What shall I do? I love my wife but am not in love with her and can’t bring myself to make love to her. The other woman is waiting for me to leave my wife so she can leave her husband and we can be together. But I’m afraid it won’t work and I’ll be left alone.
When we’re not together I’m unhappy, I feel guilty and I can’t sleep because I don’t think this can go on like this. But then I just want more of her. I would appreciate your opinion?
My first reaction is that being so sexually obsessed is exactly what the doomed opera diva Violetta sings about in Verdi’s La traviata: ‘A cross and a delight’. Or (if you like) an agony and an ecstasy.
More from Bel Mooney for the Daily Mail…
You think about making love to the forbidden person 98 percent of the time, worry painfully into the wee hours of the morning, fantasize about a love nest with him/her in which you can have hot sex most of the time, and turn your back on the poor person who is your husband. is. You lie, feel guilty, and then lie a few more times.
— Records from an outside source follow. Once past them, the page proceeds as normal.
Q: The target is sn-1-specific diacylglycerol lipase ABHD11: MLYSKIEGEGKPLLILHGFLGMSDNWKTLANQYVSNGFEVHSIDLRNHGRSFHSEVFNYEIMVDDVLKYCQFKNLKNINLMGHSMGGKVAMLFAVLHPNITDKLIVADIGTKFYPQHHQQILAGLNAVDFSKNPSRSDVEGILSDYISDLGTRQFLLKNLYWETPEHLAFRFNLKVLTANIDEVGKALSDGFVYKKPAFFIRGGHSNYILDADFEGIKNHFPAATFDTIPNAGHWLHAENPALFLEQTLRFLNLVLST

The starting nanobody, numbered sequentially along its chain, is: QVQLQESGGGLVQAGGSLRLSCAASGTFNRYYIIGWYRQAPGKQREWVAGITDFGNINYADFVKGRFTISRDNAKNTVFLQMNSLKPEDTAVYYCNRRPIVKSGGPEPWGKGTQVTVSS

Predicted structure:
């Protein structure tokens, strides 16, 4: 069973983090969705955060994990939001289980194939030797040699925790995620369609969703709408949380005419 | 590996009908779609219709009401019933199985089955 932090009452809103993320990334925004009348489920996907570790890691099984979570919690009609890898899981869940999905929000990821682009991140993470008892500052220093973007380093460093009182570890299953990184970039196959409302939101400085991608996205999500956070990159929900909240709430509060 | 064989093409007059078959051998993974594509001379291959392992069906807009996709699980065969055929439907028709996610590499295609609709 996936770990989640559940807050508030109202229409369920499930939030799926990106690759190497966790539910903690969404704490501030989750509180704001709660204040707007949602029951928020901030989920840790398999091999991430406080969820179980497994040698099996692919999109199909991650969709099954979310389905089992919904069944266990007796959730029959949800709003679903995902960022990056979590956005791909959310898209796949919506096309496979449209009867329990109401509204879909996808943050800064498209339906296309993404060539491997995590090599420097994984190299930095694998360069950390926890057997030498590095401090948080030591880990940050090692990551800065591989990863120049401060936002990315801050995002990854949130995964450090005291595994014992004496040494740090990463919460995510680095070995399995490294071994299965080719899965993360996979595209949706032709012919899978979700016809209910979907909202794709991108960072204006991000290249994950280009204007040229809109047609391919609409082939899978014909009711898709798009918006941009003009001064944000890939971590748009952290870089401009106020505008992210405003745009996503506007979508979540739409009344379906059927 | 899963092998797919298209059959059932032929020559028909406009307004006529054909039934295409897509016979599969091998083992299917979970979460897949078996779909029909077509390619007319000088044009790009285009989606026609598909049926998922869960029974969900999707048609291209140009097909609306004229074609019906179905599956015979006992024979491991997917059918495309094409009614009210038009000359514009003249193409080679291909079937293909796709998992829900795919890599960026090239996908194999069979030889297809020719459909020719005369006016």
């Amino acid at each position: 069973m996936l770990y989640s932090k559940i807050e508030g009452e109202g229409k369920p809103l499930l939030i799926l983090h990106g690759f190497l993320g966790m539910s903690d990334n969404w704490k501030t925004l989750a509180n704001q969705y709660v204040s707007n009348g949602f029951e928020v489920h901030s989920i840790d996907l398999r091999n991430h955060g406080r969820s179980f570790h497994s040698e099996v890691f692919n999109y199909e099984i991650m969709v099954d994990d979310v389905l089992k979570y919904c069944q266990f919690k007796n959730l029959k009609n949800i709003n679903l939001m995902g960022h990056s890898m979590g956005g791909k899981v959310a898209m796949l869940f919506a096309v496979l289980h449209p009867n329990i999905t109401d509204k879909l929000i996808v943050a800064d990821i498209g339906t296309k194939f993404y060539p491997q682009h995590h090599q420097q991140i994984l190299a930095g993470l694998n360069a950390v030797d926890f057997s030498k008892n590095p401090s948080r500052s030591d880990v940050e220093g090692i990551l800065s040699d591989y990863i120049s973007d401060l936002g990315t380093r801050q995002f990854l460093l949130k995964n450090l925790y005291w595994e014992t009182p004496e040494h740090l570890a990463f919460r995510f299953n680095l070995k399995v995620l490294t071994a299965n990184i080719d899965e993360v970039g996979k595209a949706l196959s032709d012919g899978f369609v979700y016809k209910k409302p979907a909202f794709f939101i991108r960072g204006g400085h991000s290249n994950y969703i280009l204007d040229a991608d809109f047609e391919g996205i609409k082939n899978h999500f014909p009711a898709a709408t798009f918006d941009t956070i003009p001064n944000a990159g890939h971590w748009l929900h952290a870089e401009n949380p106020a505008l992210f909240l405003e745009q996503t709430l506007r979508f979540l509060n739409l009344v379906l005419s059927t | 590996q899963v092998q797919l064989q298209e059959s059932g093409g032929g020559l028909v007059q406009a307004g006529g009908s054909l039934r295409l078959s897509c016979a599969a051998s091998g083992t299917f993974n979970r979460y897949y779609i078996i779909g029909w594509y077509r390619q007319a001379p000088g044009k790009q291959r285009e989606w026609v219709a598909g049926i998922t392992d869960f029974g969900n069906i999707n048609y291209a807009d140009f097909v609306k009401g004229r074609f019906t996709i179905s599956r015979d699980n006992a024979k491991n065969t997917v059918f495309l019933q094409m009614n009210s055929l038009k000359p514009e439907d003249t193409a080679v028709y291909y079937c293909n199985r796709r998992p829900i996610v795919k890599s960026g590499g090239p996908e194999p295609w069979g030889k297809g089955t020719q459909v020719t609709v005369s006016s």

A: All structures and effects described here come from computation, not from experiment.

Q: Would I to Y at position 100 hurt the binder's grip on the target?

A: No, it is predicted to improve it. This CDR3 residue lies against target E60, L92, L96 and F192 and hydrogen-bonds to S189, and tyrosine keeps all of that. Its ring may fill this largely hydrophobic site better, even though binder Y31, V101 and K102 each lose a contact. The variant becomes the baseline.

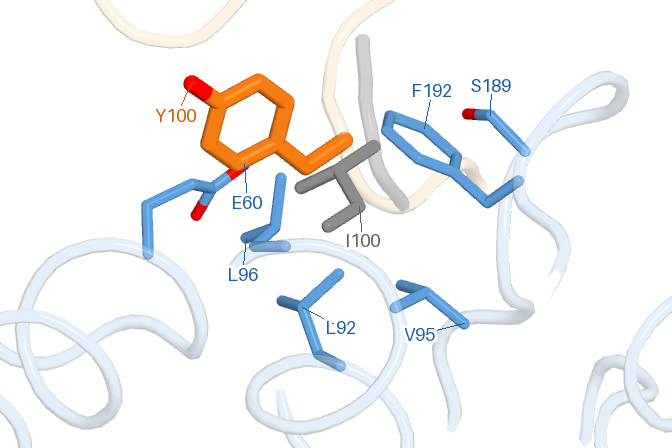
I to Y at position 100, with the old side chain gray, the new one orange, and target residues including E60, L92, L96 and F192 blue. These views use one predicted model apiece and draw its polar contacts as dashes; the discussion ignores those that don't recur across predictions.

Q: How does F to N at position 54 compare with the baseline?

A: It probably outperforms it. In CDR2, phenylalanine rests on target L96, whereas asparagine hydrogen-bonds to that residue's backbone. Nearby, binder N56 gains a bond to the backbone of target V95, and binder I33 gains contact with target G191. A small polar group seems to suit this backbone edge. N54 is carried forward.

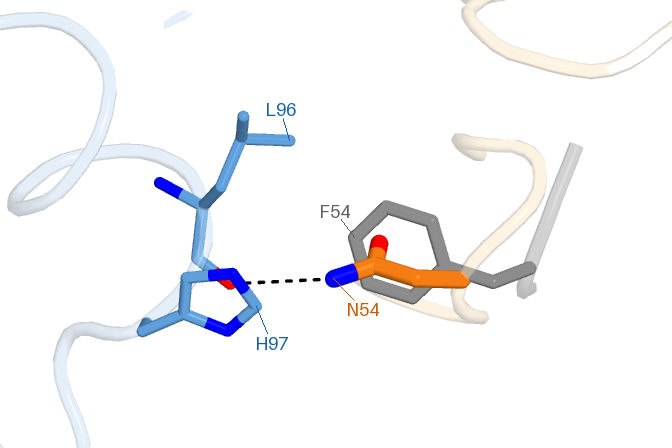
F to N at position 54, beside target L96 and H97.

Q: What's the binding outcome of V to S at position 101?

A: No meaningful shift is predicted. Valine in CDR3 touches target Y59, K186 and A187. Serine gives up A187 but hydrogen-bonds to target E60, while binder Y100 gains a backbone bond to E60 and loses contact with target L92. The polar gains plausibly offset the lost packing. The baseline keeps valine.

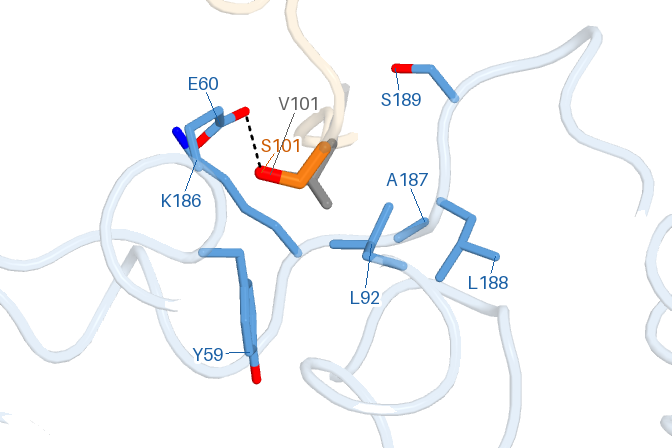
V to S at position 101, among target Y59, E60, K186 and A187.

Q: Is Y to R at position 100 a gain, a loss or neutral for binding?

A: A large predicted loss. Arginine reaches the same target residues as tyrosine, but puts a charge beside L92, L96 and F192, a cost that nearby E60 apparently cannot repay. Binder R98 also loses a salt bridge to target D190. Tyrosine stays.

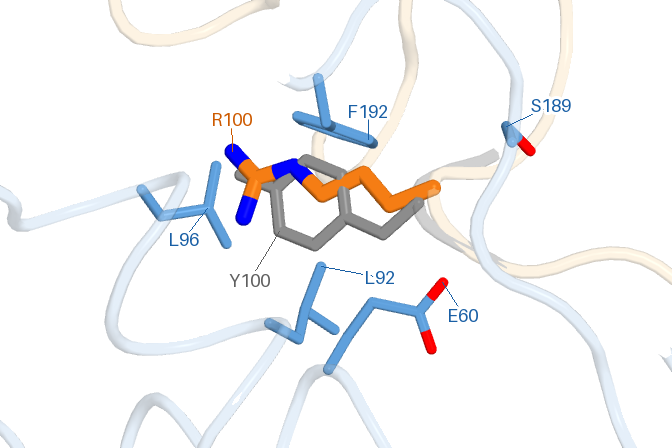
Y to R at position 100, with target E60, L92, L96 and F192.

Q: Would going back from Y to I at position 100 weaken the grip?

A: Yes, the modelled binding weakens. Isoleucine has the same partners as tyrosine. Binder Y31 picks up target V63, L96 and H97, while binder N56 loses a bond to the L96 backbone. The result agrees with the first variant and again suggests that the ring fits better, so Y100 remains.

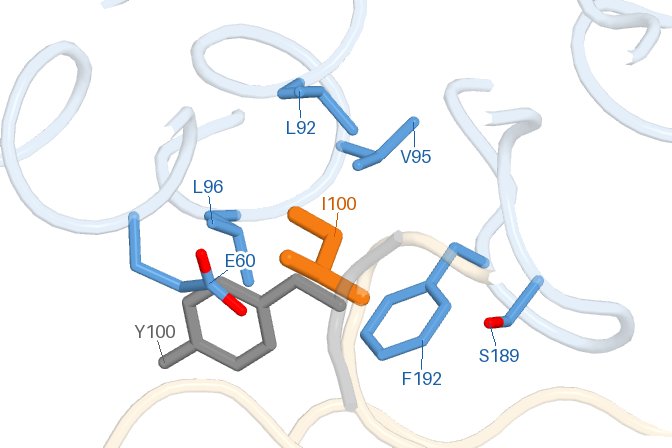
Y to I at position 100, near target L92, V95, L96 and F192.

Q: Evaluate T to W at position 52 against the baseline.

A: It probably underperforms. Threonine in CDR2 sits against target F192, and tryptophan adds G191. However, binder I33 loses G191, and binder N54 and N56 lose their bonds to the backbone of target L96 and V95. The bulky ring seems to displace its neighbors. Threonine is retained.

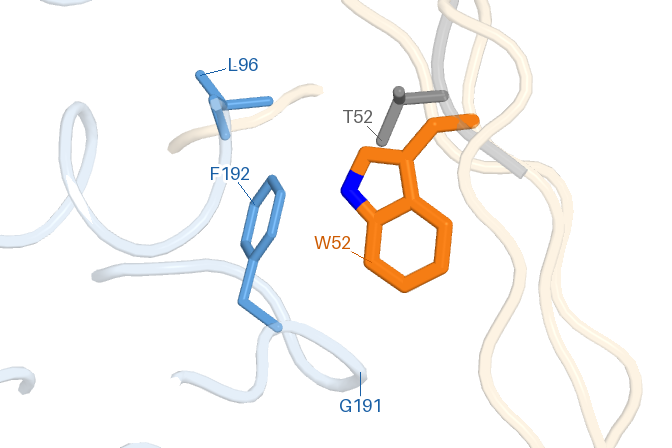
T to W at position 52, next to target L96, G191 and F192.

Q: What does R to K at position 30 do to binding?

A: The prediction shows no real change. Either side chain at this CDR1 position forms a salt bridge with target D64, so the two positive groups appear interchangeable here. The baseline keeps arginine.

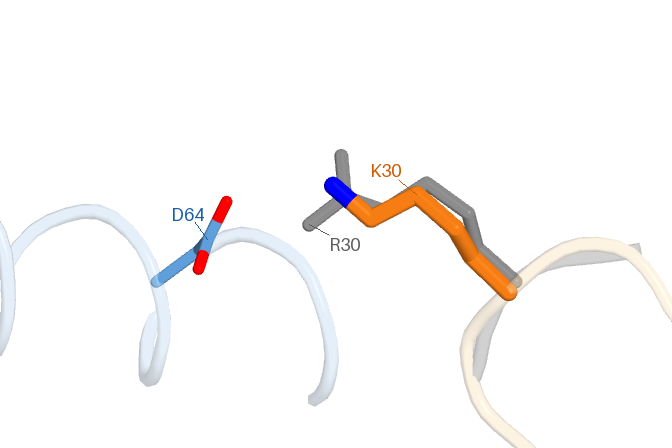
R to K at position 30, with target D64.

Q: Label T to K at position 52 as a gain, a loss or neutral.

People reading this who have never experienced that madness should consider themselves lucky. It is an old madness and always will be.
All I can tell you is that I know exactly what it’s like and over time if you stay married the madness will fade away and you will move on with the life you have.
And yes, as the days turn into months and then years, the life you imagined in the heat of passion gets fainter and fainter until it completely fades away.
But make no mistake, right now you are cruelly punishing your innocent wife. If you love the other woman, it’s fair to take the chance and move in with her.
OK, so you’re “scared,” but to cling to that fear and let it dominate your actions is weak.
You enjoy your teenage awkwardness in the car, but you can’t face your lover or your wife with the honesty of a grown man.
You are monstrously unfair to both women, so I suggest you make up your mind.
And finally… I feel completely powerless – and furious
It came as no surprise that so many people applauded my article last Saturday, in which, based on a new book, Hags, by the journalist Victoria Smith, I pounced on those foolish younger women who have made themselves servants to the cause of men, willing to sacrifice hard-won women’s rights for completely meaningless slogans like ‘Trans women are women’.
Please contact Bel
Bel answers reader questions about emotional and relationship problems every week.
Write to Bel Mooney, Daily Mail, 2 Derry Street, London W8 5TT, or email firstname.lastname@example.org.
Names are changed to protect identities.
Bel reads all the letters, but regrets that she cannot engage in personal correspondence.
It’s fine to be tolerant and proclaim “Trans women are trans women,” but don’t go against all logic and insult those who disagree.
That’s not a problem for this column today, although the subject has cropped up in previous letters. But what’s a problem is the sense of utter helplessness I feel all around.
Those who wrote about that article called me “brave” for “speaking out” and “giving us a voice,” and then asked why the world seems so crazy and/or misguided.
I had a similar reaction when I recently wrote about author Roald Dahl’s “awakened” rewrite.
The issue is different, but reading some of the leaked WhatsApp exchanges during the pandemic between former Health Secretary Matt Hancock and other ministers and officials, I was also aware of a profound disillusionment.
In this article, I’ve often written difficult pieces that challenged rules that seemed arbitrary and cruel to me, but the bottom line is that I, and so many of you, feel powerless.
We know in our hearts that we are badly governed and that both Keir Starmer cozying up to Sue Gray and Boris Johnson giving up his father for a knighthood are insults to us.
Likewise, we know that a tulip cannot become your real daffodil and the word “black” is not racist.
And that young children should not be taught about sex fetishes at school.
Realizing that there is nothing you can do, you feel alienated in your own beloved country. And it, for one, absolutely enrages me.